The new World Health Organization screen time for kids limits are super-strict

Phillip Cunningham
April 26, 2019

The WHO defines sedentary screen time as "watching TV or videos or playing computer games".

"Our research has shown that now there is not strong enough evidence to support the setting of screen time limits, and that screen use should be considered alongside a range of activities to assess its impact", he said.

Director of Research at Oxford Internet Institute at the University of Oxford, Andrew Przybylski, said the guidelines "overly focuses on quantity of screen time and fails to consider the content and context of use".

And for children aged three to four, three hours of daily physical activity should include at least an hour of "moderate to vigorous" movement, while screen time should be kept under an hour. In a new report, WHO insists that sedentary behavior in children up to five years of age puts them at a dramatically increased risk of developing habits links to obesity and all the nasty health effects that come with it.
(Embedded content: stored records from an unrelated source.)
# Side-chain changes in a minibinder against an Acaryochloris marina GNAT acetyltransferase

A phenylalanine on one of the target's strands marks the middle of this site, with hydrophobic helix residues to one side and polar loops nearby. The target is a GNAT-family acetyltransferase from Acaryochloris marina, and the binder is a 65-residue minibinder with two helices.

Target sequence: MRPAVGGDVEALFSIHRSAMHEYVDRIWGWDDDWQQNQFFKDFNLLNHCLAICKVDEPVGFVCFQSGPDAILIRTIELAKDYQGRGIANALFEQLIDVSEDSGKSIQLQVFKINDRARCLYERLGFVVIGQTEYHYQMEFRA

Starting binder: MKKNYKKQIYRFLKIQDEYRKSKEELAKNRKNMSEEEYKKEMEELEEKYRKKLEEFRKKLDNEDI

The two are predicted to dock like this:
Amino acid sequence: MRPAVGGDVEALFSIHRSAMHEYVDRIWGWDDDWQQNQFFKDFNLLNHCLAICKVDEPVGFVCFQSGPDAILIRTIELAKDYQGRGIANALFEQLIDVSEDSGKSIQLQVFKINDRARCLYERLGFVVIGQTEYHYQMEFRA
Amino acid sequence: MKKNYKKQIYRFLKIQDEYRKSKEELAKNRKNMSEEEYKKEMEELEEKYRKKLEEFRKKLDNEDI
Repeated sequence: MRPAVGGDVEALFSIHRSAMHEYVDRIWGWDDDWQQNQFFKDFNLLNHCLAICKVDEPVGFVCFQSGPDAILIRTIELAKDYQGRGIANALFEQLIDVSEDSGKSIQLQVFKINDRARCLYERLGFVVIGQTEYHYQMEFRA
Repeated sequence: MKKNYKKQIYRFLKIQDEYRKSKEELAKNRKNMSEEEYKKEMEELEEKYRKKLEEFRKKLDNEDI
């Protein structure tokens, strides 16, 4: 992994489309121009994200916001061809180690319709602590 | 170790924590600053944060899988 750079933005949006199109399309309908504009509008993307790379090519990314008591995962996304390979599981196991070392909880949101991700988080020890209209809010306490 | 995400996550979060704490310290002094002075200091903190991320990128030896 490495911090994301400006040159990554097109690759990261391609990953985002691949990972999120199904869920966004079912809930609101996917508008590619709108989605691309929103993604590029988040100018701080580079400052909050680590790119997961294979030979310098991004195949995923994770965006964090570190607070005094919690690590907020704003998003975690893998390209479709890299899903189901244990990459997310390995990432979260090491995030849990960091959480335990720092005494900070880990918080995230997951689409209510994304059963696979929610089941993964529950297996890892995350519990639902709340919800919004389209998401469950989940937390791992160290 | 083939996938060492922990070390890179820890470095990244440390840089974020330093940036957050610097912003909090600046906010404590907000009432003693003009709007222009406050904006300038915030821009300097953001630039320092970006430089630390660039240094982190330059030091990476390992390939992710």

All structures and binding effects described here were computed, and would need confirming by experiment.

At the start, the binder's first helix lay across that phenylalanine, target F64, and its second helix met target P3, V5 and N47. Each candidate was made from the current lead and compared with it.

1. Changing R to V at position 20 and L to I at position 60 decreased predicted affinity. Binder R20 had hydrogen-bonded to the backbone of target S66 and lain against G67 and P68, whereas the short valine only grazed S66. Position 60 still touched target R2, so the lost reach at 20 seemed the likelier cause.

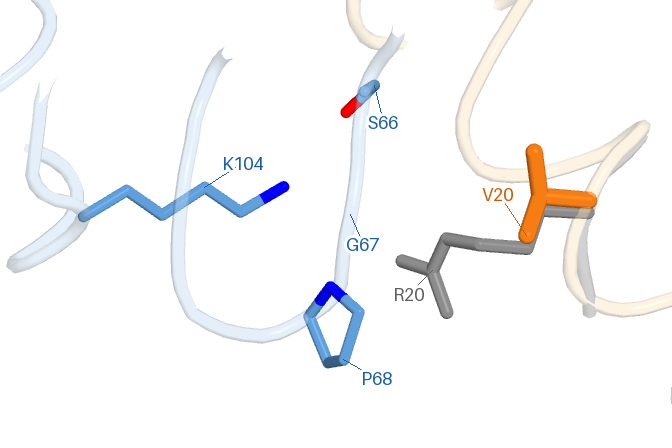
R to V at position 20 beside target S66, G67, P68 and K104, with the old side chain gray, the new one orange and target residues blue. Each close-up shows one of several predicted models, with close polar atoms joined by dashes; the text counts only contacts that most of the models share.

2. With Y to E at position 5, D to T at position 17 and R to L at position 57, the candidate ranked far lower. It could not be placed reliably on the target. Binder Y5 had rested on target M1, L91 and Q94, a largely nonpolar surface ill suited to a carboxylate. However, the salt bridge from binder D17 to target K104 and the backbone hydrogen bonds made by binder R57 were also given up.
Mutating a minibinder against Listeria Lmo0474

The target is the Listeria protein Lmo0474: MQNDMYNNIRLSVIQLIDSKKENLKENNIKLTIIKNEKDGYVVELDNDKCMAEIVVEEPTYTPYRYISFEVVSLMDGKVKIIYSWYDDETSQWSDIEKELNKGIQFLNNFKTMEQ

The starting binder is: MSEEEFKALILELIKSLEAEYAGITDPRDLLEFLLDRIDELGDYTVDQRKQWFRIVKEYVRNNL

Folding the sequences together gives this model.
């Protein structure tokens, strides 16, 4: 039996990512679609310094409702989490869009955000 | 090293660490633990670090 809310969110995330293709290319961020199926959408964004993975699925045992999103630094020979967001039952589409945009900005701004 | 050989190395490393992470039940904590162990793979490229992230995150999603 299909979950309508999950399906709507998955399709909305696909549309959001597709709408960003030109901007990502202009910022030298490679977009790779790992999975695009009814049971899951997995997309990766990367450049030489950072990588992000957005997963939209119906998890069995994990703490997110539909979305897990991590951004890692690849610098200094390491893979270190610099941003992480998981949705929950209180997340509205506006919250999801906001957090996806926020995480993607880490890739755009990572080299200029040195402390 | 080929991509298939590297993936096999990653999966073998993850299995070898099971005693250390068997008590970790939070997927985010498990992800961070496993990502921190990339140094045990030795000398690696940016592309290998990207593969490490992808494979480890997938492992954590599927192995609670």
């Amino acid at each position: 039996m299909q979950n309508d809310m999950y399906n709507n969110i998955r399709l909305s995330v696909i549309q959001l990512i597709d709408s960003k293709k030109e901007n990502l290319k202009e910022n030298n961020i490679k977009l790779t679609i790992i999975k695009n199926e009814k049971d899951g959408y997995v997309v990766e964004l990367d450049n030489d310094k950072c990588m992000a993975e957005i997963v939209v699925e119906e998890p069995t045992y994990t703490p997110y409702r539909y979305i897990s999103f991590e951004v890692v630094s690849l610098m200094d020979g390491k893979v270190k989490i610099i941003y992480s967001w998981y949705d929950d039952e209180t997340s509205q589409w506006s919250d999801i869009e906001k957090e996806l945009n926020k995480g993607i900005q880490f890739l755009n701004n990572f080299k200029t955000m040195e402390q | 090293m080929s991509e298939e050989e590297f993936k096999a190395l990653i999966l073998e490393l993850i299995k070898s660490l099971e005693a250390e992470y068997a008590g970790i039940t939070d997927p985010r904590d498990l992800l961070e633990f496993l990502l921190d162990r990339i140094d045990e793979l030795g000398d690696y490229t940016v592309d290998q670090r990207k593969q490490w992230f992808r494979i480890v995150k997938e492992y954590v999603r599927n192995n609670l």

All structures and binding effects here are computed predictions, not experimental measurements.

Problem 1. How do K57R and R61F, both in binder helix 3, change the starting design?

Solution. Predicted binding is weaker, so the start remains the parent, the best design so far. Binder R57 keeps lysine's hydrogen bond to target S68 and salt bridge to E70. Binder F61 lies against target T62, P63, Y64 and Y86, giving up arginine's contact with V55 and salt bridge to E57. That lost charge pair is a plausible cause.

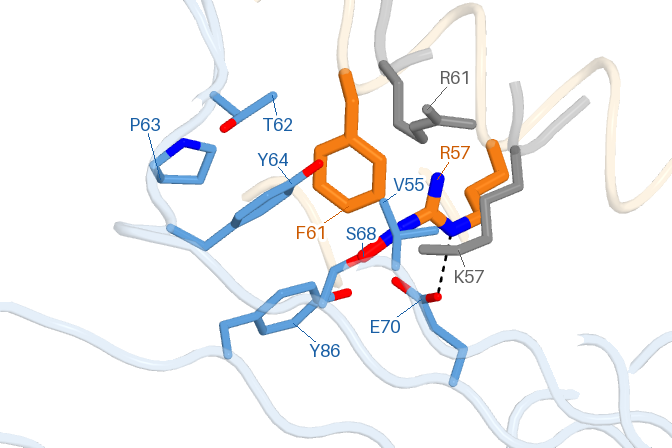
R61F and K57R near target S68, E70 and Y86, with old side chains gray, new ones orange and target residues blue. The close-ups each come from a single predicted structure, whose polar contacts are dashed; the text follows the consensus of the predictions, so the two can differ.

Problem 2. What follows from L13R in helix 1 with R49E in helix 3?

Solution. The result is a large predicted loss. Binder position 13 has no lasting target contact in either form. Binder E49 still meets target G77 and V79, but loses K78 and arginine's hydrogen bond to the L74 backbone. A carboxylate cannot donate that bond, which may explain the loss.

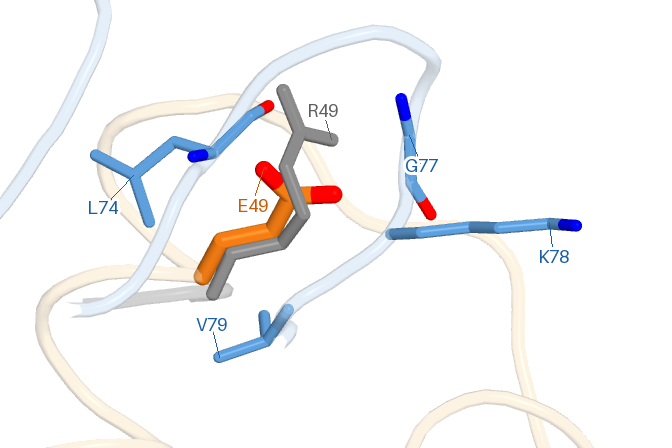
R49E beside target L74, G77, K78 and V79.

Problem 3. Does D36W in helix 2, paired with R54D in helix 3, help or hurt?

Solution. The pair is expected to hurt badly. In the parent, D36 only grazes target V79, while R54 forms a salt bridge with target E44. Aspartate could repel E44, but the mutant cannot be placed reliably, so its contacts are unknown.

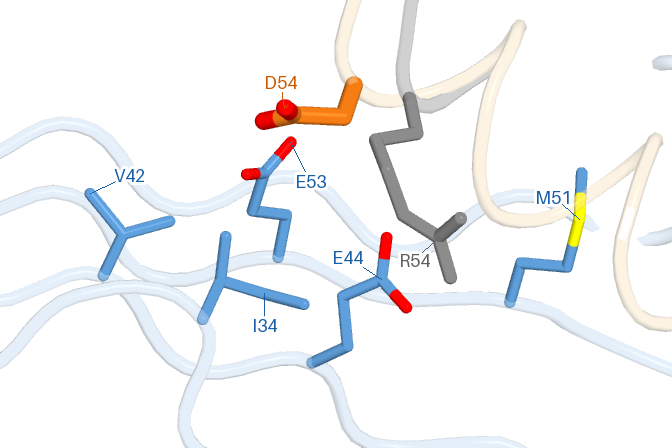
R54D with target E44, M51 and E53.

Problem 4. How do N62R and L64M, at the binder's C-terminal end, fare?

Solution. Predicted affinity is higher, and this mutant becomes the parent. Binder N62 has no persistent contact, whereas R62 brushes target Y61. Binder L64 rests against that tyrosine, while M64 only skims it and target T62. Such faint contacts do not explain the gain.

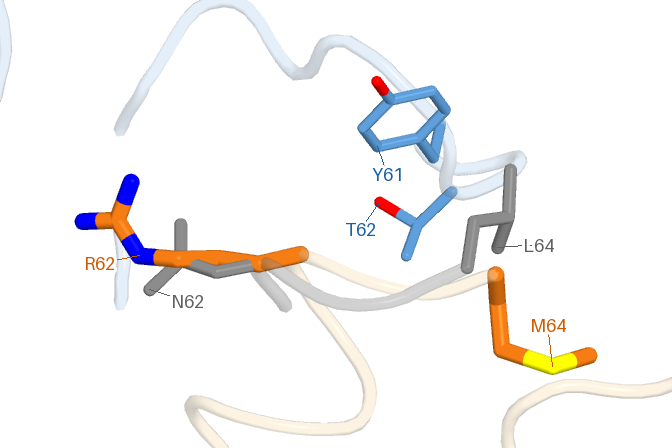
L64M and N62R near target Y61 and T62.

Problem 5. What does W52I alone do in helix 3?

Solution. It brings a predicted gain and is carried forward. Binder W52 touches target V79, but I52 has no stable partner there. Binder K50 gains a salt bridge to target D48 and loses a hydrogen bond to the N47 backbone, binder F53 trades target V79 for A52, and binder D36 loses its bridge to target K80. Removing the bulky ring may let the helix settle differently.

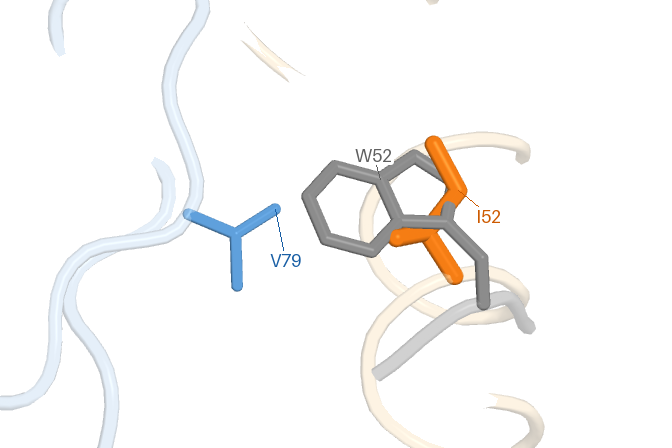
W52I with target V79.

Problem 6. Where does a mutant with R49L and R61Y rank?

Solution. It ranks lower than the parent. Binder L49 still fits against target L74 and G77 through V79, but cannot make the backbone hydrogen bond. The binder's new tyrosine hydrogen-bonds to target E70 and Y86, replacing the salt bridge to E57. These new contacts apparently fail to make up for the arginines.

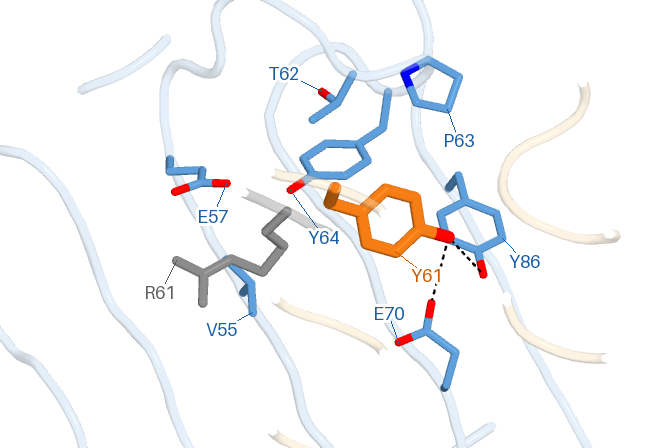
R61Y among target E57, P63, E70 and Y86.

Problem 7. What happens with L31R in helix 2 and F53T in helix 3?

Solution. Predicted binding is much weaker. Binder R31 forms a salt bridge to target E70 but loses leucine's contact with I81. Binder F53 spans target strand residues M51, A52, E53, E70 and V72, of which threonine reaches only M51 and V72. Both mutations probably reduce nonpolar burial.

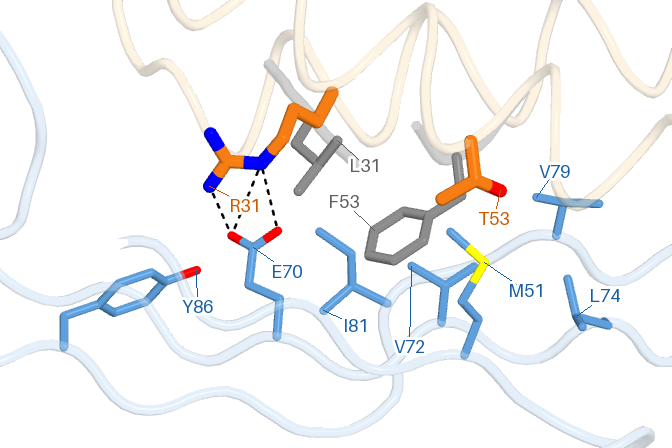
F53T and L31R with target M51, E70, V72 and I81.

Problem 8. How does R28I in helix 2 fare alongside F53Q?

Be physically active several times a day in a variety of ways, particularly through interactive floor-based play; more is better. "Not all screen time is created equal".

"We haven't previously had recommendations for under 5", said Juana Willumsen, an expert in WHO's Department of the Prevention of Noncommunicable Diseases, who contributed to the development of the new guidelines.


All children age five and younger should not be restrained or sedentary for more than an hour at a time, whether it be in a stroller, high chair or strapped onto a caregiver's back. Is WHO's recommendation sensible or unrealistic?

The WHO also stressed that children aged one to three should have at least three hours of physical activity and not be constrained in a stroller, auto seat or carrier for more than one hour at a time.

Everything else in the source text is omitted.